**Records drawn from a dataset**
......

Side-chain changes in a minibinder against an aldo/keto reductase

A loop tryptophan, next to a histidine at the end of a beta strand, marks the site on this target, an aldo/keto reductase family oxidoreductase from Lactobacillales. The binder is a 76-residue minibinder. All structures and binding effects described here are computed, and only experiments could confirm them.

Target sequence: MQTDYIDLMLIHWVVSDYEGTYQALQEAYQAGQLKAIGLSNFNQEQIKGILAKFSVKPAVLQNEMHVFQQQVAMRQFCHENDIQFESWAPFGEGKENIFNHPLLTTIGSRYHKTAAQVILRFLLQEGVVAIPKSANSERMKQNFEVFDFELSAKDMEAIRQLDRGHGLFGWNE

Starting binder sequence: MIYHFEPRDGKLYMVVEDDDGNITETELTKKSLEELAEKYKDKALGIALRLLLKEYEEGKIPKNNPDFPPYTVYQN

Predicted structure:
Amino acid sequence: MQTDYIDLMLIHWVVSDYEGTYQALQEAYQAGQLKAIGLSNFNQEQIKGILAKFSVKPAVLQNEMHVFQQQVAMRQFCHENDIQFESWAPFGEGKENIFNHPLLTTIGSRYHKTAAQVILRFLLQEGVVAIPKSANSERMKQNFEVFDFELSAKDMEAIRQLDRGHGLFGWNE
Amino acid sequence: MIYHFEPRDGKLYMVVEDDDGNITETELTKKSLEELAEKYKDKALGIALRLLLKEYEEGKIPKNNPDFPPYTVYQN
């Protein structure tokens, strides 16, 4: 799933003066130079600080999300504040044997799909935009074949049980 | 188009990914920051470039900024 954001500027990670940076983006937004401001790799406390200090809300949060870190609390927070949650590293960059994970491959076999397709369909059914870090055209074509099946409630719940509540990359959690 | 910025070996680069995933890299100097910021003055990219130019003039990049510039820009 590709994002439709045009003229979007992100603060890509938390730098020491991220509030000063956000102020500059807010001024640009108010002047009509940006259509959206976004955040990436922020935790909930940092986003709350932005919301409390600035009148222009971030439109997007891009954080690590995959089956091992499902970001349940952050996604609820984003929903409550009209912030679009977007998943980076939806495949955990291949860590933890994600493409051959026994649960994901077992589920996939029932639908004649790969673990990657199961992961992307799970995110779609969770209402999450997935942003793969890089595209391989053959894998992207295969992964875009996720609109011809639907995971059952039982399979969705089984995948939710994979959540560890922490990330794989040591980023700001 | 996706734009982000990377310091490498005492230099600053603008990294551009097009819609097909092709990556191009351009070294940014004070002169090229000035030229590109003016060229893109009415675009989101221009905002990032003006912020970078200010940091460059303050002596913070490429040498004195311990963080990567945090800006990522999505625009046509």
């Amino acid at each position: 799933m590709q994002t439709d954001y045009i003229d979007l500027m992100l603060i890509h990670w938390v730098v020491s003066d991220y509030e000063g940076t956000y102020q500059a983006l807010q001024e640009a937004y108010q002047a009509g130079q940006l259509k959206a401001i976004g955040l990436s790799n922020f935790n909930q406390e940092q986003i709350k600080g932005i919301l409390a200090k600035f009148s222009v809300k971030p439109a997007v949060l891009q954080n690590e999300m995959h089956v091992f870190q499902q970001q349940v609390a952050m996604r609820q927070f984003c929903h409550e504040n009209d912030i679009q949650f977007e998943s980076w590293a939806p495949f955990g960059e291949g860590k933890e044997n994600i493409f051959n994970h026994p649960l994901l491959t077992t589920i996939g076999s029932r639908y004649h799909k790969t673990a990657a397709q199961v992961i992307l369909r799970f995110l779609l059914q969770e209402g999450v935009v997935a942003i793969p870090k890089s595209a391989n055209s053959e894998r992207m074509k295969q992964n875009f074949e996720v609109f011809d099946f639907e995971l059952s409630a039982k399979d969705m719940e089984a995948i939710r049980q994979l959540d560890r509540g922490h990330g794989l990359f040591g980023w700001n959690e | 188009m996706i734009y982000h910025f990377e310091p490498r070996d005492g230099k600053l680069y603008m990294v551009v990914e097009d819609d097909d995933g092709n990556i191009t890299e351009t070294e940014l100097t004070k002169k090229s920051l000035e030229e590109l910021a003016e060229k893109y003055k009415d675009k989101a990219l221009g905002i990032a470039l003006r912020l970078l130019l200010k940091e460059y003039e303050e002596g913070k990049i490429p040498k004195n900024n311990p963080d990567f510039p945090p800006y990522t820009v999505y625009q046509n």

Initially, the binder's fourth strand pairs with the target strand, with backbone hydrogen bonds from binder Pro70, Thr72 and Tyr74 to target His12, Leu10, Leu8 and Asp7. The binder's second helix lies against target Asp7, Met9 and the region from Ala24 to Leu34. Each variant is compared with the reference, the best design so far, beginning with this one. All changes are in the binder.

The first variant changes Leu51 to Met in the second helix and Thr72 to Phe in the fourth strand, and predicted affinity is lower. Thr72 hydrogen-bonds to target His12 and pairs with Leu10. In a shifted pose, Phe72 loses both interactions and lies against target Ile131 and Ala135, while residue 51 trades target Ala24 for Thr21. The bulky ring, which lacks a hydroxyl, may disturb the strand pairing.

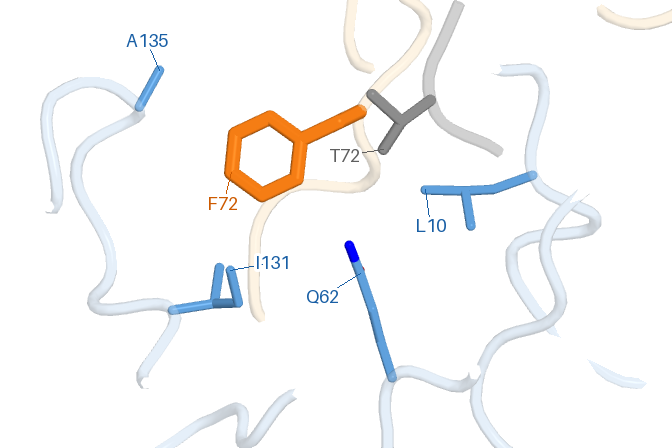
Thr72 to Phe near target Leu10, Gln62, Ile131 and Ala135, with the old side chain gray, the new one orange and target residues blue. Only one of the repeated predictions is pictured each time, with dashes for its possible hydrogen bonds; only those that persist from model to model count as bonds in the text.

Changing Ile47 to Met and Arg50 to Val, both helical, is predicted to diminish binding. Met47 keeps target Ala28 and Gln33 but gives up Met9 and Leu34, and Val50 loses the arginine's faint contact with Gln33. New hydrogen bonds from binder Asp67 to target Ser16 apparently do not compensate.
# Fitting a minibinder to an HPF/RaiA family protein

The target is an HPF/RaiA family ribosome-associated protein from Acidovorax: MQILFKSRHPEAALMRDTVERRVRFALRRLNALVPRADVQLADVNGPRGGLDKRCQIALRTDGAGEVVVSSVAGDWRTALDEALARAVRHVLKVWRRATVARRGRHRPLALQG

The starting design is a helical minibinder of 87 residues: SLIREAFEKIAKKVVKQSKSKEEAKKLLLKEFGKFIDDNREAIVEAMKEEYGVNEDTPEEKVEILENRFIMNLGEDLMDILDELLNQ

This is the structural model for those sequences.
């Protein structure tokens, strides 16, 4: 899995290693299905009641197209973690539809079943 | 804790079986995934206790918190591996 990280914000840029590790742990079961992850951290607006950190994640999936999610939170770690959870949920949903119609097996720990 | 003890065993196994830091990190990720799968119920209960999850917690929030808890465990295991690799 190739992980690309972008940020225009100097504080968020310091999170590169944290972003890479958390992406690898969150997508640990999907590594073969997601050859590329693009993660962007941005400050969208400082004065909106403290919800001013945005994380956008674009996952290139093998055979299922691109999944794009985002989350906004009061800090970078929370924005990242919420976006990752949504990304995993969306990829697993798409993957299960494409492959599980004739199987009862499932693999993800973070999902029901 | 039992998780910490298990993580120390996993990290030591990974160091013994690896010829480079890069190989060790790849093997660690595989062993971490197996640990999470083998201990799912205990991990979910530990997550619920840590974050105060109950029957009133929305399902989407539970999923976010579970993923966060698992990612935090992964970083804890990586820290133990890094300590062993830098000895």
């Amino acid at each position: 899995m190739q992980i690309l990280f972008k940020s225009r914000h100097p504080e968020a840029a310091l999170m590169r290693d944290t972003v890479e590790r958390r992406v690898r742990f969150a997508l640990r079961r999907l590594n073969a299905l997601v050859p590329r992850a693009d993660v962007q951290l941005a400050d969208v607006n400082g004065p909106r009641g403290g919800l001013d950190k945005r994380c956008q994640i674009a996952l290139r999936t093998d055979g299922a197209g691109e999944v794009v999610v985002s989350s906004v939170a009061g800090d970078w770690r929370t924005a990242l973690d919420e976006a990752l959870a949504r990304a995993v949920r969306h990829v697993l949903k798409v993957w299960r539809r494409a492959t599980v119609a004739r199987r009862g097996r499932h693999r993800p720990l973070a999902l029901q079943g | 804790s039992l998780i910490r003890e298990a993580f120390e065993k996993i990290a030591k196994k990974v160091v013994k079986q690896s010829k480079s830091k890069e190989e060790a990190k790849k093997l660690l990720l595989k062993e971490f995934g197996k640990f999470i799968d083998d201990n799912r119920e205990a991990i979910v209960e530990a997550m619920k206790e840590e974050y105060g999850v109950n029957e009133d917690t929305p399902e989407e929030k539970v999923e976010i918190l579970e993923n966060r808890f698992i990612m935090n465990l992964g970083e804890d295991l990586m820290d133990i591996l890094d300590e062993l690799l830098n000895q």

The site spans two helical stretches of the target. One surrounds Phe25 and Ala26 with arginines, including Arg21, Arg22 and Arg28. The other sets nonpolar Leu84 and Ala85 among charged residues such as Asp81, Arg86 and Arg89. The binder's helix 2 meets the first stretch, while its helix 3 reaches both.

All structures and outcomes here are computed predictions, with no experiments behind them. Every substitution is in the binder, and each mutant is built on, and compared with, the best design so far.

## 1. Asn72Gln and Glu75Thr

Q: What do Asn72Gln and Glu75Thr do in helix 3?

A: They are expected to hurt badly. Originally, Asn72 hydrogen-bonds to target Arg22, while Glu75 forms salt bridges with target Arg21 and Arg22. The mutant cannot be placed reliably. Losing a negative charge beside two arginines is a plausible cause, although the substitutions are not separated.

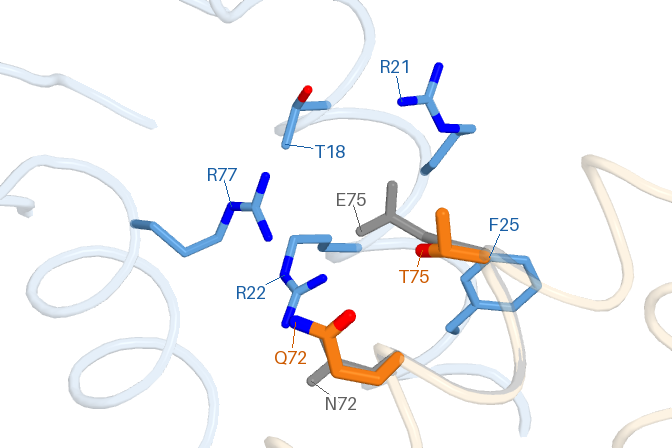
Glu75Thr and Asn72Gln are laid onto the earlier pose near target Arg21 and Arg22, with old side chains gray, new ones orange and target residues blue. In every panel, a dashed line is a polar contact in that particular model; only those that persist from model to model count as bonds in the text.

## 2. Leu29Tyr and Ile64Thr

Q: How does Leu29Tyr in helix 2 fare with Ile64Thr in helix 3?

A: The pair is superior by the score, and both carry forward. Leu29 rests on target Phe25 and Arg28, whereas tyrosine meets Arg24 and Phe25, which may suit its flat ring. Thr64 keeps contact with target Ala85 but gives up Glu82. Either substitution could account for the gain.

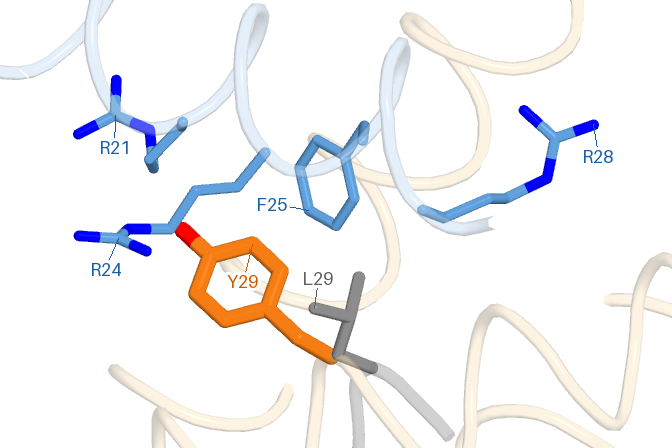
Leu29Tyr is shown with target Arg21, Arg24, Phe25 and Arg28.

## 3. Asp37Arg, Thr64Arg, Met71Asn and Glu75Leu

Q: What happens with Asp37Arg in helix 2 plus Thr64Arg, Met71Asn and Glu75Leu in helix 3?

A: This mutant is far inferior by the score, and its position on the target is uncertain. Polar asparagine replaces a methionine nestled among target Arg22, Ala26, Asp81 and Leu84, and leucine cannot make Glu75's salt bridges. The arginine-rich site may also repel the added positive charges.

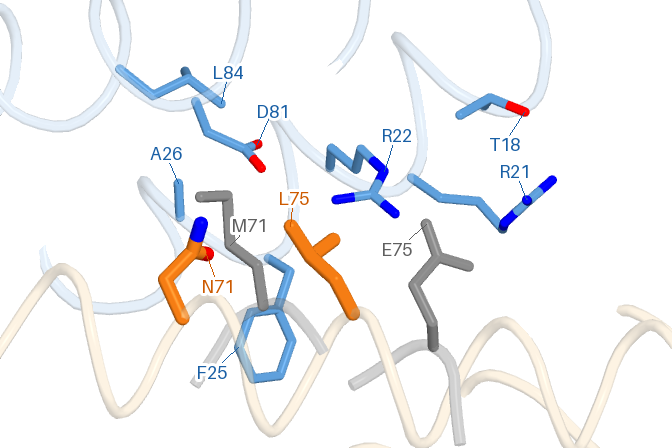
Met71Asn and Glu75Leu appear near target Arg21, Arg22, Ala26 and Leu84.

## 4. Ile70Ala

......

Copy the lines of the entries above that mention "RaiA".

# Fitting a minibinder to an HPF/RaiA family protein
The target is an HPF/RaiA family ribosome-associated protein from Acidovorax: MQILFKSRHPEAALMRDTVERRVRFALRRLNALVPRADVQLADVNGPRGGLDKRCQIALRTDGAGEVVVSSVAGDWRTALDEALARAVRHVLKVWRRATVARRGRHRPLALQG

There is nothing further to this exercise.